Engine Compatibility

One of HVO’s biggest practical advantages is that it works in existing diesel engines without any hardware changes. A long and growing list of major manufacturers have officially approved 100% HVO (sometimes labeled HVO100) for their engines. In the truck sector, Volvo, Mack, Scania, Mercedes-Benz Trucks, DAF, MAN, Iveco, and Renault Trucks all give it the green light. Engine makers Cummins and Caterpillar approve it for their powertrains, and John Deere has approved it for agricultural and construction equipment.

This “drop-in” compatibility is a major differentiator from traditional biodiesel, which is typically limited to blends of 5% to 20% in most engines and can void warranties at higher concentrations. HVO meets the EN 15940 paraffinic diesel standard, and because its chemical structure mirrors petroleum diesel so closely, it doesn’t cause the seal degradation or injector fouling that high-concentration FAME blends sometimes do.

Where HVO Fits in the Fuel Landscape

HVO occupies a specific niche: it’s the most practical near-term decarbonization option for vehicles, machinery, and equipment that run on diesel and can’t easily switch to electric power. Think long-haul trucks, construction equipment, agricultural machinery, marine vessels, and backup generators. For these applications, HVO offers immediate emissions reductions using existing infrastructure, from refineries to fuel stations to the engines themselves.
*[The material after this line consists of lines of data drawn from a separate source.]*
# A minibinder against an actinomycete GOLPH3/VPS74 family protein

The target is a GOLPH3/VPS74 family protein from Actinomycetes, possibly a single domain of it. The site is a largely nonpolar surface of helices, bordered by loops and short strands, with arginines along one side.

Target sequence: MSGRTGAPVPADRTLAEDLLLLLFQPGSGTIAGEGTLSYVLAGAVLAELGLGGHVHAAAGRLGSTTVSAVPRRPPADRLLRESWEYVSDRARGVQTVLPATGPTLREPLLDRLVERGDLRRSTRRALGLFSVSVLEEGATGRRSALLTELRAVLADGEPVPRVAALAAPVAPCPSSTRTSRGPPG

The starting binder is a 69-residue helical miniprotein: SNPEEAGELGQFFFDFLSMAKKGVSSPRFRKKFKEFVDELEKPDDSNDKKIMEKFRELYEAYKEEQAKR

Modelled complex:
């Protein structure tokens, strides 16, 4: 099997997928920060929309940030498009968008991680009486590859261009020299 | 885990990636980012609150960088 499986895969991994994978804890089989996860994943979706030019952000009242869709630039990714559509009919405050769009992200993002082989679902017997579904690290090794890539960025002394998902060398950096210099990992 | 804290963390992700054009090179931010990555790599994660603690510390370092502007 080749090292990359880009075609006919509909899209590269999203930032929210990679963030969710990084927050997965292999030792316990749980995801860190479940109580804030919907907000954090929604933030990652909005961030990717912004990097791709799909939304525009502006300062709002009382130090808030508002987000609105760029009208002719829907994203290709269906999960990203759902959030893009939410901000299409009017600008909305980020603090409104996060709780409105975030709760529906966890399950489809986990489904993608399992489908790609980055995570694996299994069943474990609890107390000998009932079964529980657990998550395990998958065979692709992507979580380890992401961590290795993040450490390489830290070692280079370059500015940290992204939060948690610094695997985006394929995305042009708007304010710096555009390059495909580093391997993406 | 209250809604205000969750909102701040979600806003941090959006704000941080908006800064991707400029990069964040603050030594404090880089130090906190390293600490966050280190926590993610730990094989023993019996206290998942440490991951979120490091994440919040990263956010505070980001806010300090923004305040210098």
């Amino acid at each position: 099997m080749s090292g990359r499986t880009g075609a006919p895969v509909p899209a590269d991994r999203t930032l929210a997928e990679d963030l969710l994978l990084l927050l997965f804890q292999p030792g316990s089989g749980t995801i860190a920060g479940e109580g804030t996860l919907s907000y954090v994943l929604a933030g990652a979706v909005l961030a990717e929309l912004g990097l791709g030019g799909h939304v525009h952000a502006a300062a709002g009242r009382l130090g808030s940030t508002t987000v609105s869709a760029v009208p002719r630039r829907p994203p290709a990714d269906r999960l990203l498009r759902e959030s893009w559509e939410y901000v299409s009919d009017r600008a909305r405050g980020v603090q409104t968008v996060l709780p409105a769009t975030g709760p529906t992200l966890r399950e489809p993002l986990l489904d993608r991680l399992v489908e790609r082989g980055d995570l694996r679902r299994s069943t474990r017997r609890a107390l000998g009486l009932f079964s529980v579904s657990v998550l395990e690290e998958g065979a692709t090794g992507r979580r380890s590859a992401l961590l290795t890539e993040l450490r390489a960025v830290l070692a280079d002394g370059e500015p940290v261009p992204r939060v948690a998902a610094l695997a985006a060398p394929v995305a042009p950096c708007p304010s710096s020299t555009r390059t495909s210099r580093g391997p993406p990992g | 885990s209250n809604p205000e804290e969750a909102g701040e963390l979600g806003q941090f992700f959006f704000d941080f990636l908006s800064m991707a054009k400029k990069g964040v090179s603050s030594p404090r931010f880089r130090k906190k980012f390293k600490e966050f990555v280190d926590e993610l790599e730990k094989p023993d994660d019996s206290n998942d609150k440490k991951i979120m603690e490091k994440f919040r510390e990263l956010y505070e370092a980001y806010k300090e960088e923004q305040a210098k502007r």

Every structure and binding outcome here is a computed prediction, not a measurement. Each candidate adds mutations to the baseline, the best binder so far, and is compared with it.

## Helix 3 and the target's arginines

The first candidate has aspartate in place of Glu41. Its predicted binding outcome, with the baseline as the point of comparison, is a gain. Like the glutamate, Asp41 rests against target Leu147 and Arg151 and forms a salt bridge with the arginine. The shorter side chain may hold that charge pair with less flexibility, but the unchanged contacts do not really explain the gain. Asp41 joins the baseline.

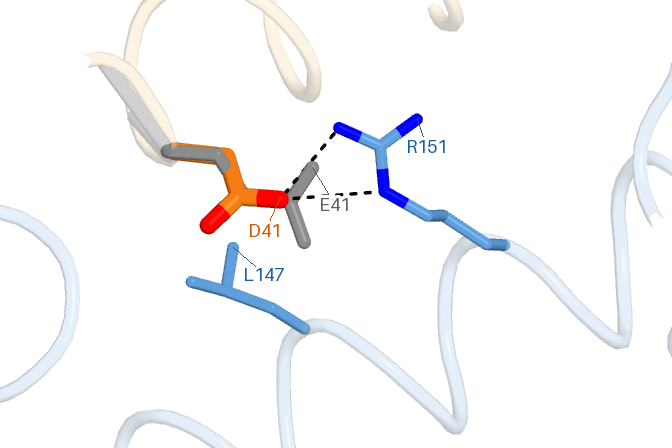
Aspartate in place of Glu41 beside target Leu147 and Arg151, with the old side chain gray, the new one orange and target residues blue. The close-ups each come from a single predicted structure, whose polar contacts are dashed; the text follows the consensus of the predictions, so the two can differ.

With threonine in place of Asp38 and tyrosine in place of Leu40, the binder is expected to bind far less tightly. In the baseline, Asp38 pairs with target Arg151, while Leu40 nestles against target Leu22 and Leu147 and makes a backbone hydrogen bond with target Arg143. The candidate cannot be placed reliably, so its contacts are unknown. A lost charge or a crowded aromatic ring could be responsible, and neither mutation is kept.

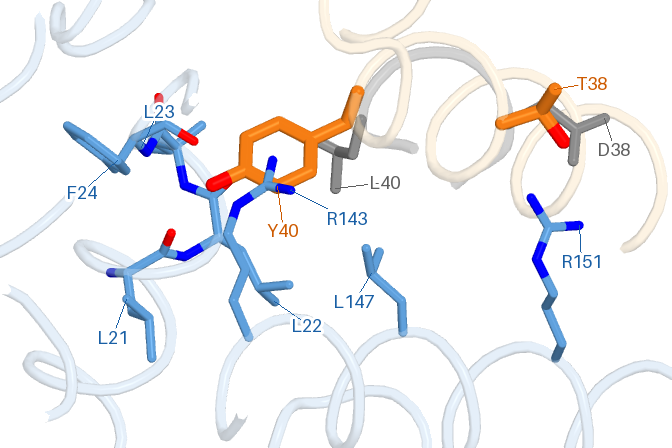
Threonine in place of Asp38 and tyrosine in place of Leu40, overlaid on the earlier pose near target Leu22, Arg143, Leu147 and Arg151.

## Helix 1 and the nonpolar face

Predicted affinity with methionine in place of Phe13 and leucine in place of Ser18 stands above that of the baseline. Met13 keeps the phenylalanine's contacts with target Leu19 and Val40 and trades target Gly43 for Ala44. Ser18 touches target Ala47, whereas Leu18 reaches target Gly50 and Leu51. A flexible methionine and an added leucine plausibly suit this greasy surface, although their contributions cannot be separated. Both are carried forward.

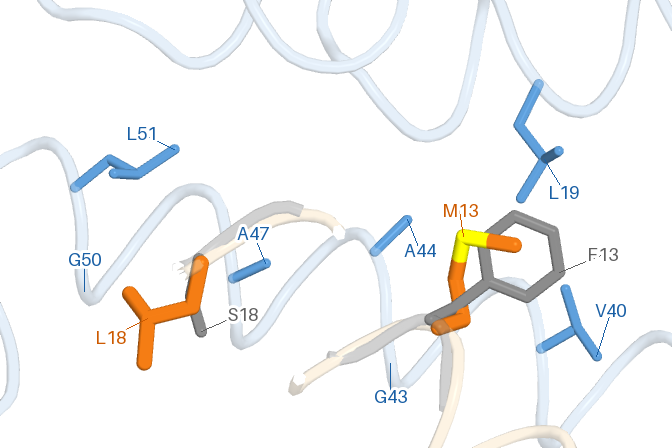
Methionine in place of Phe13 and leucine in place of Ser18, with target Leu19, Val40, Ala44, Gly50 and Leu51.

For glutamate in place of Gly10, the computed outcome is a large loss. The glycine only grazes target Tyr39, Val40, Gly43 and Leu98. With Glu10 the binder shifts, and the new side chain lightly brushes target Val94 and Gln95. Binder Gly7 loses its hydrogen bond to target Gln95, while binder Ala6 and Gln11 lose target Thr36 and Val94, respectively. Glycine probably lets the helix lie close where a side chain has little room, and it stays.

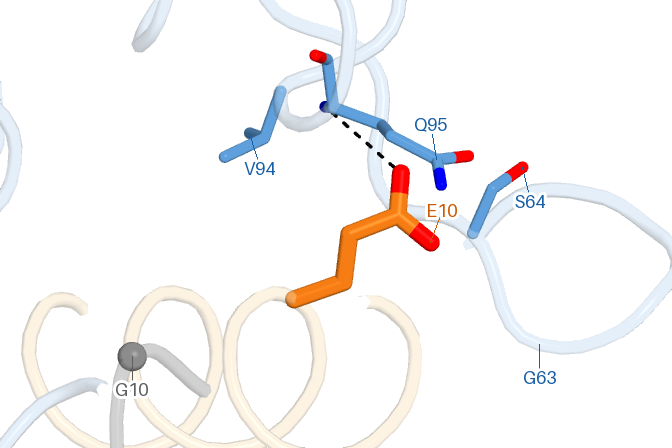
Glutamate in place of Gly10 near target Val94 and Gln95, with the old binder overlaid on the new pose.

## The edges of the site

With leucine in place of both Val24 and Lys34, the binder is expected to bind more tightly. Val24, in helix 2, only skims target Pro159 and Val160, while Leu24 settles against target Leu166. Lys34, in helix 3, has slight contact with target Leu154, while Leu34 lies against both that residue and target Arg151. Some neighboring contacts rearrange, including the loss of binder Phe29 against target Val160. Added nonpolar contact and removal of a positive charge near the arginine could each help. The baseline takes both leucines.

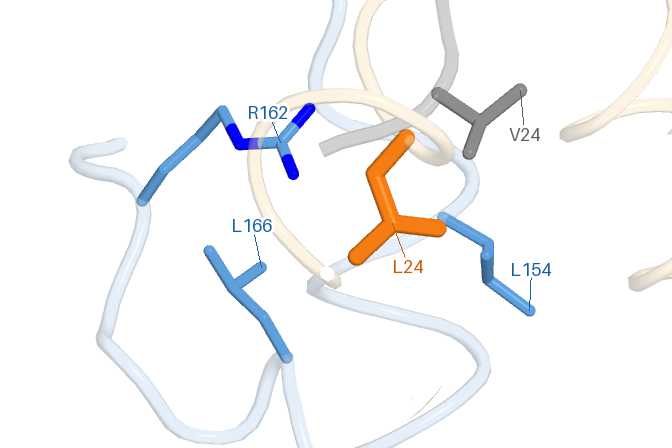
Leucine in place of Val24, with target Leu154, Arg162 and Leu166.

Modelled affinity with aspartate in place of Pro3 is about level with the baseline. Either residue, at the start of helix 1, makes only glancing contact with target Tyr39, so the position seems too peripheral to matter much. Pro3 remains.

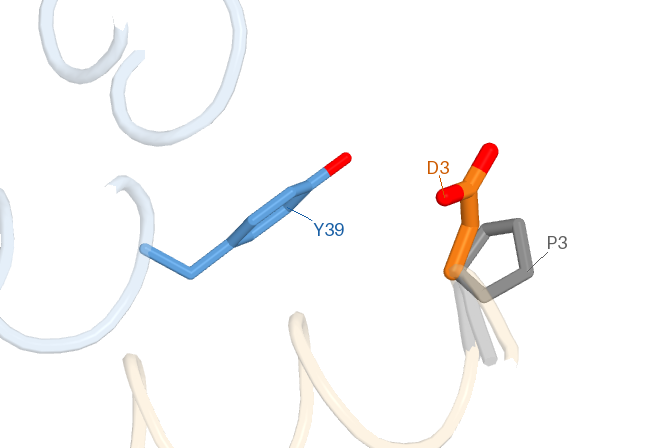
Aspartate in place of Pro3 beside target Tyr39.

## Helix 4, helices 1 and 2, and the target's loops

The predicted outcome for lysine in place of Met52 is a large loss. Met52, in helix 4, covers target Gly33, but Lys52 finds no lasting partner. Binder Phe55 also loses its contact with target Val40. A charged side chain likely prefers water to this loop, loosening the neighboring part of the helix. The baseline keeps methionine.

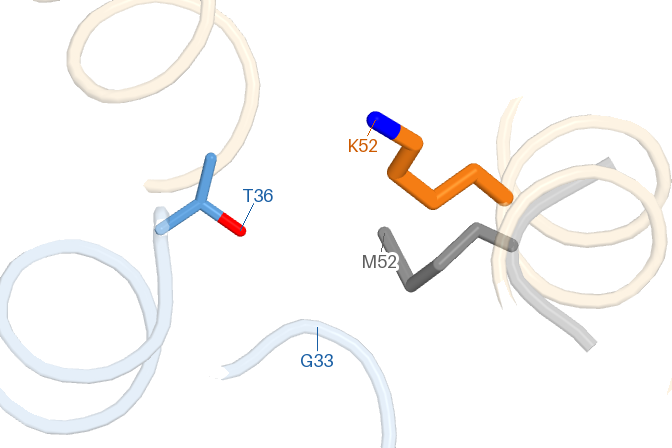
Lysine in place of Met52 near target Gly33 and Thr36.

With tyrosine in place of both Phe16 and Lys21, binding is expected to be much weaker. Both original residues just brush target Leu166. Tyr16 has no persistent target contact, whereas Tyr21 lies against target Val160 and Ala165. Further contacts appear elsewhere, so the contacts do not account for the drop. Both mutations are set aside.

Production capacity is expanding rapidly, with major refineries in Finland, Singapore, the United States, and elsewhere scaling up output. The main constraints are feedstock availability (there’s only so much used cooking oil in the world) and cost, since HVO typically carries a premium over fossil diesel. As waste feedstock supply chains mature and production scales, that gap is expected to narrow, but for now, HVO remains more expensive than the petroleum product it replaces.